NABU-Präsident Jörg-Andreas Krüger: „Bei der Bioenergie läuft die EU-Kommission Gefahr, sich selbst zu widersprechen. Biomasse ist nicht so grün, wie sie scheint. Ihre Klimabilanz ist sogar noch schlechter als die der fossilen Energieträger, da im Holz gespeichertes Kohlenstoffdioxid freigesetzt wird. Bei Biokraftstoffen auf Basis von agrarischen Rohstoffen ist die Bilanz ähnlich verheerend. Besonders die energetische Nutzung von Waldholz ist schädlich. Es reicht nicht aus, die Nachhaltigkeitskriterien für Biomasse zu stärken. Wir brauchen ein generelles Umdenken und ein Ende der Subventionen für die energetische Nutzung von Waldholz. Auch die Anrechenbarkeit der Agrokraftstoffe muss möglichst schnell auslaufen – beginnend mit solchen, die besonders große Risiken der indirekten Landnutzungsänderung bergen. Nur ohne umweltschädliche Bioenergie und -kraftstoffe können höhere Ziele zum Ausbau von erneuerbaren Energien erreicht werden.“
Auch wenn der europäische Strom im vergangenen Jahr erstmals zum Großteil aus erneuerbaren Energien erzeugt wurde, ist der Anteil fossiler Energieträger am Energieverbrauch laut NABU immer noch deutlich zu hoch. Das 2030-Ziel von 32 Prozent Anteil erneuerbarer Energien steht nicht im Einklang mit dem Pariser Klimazielen. Nur ein Ziel von mindestens 50 Prozent ermöglicht den Übergang zu einer klimafreundlichen Zukunft. Wichtig ist dabei, dass der Ausbau der erneuerbaren Energien naturverträglich gestaltet wird. „Der neueste Bericht der europäischen Umweltagentur weist darauf hin, dass es für die Nachhaltigkeit des Energiesektors wichtig ist, die Auswirkungen des Ausbaus erneuerbarer Energien auf terrestrische und aquatische Ökosysteme so minimal wie möglich zu halten. Deswegen muss bei der Energiewende auch die Naturverträglichkeit in der ersten Reihe stehen“, so Verena Bax, Referentin für EU-Energiepolitik beim NABU.
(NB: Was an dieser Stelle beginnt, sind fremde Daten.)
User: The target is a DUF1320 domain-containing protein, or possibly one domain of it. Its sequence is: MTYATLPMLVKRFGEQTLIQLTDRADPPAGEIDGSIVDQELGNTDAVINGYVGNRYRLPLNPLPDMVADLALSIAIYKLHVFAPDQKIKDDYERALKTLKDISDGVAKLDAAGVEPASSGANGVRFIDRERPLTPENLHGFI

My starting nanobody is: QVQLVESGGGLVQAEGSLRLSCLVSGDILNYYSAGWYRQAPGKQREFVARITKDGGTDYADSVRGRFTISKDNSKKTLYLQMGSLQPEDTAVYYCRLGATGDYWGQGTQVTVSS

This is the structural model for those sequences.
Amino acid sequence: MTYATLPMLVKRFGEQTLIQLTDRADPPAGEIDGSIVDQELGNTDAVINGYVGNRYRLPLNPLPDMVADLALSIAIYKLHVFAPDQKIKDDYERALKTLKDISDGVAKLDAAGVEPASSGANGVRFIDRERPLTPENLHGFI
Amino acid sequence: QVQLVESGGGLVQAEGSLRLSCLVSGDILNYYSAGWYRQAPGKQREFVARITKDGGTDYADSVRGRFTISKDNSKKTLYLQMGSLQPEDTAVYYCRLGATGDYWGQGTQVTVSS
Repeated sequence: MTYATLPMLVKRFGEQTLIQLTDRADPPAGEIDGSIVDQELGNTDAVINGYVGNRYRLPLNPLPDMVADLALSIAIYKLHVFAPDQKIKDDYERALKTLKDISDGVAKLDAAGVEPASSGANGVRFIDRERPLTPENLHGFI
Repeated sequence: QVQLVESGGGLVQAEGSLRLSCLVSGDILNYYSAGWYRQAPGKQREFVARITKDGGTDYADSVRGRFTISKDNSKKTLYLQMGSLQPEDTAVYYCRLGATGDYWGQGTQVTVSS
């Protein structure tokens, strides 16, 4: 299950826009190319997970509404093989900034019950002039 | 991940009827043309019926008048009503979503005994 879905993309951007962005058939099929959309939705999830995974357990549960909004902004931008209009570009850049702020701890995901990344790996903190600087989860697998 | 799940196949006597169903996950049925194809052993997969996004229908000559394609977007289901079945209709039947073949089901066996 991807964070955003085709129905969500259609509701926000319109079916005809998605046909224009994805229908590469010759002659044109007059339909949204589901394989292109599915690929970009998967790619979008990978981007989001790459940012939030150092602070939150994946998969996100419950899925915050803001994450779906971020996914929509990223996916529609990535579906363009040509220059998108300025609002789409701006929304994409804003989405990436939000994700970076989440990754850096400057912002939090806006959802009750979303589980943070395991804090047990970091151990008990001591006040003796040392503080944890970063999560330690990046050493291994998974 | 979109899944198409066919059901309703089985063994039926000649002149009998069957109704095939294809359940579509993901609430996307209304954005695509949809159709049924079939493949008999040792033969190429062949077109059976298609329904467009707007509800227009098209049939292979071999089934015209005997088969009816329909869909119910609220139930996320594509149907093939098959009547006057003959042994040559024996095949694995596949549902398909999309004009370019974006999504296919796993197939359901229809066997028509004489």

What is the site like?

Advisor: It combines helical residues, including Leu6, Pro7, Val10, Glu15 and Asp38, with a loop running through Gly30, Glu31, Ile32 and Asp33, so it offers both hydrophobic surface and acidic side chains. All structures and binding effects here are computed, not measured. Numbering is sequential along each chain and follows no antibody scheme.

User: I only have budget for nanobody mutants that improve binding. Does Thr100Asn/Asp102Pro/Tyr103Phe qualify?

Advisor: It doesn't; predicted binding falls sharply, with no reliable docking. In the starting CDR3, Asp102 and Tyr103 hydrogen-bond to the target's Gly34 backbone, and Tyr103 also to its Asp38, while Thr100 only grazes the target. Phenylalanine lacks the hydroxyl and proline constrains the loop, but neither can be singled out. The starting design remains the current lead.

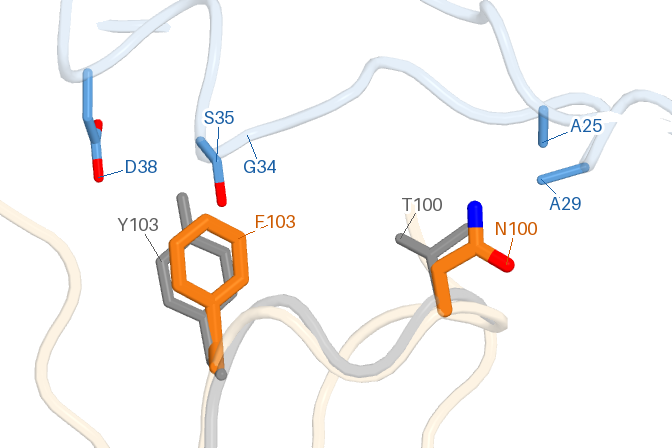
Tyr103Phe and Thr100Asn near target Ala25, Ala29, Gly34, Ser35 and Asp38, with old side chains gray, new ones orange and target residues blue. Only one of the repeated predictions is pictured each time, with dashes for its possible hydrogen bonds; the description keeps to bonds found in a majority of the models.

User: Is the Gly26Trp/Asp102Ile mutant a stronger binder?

Fast zeitgleich mit der Erneuerbaren-Energien-Richtlinie wird in Brüssel der Entwurf zur Neufassung der Verordnung für transeuropäische Energieinfrastruktur (TEN-E) konsultiert. Die Verordnung soll die Langzeit-Offshore-Stromnetzplanung strategisch vorantreiben. Der NABU begrüßt, dass die EU-Kommission die Förderung von Gas- und Ölleitungen ausgeschlossen hat: „Es ist jetzt wichtig, dass die EU-Kommission nicht vor der Erdgaslobby in die Knie geht. Stattdessen brauchen wir mehr Stromnetze. Sie sind wichtig für die Energiewende und müssen zur Integration von naturverträglichen erneuerbaren Energien umweltgerecht geplant und umgesetzt werden“, so Bax.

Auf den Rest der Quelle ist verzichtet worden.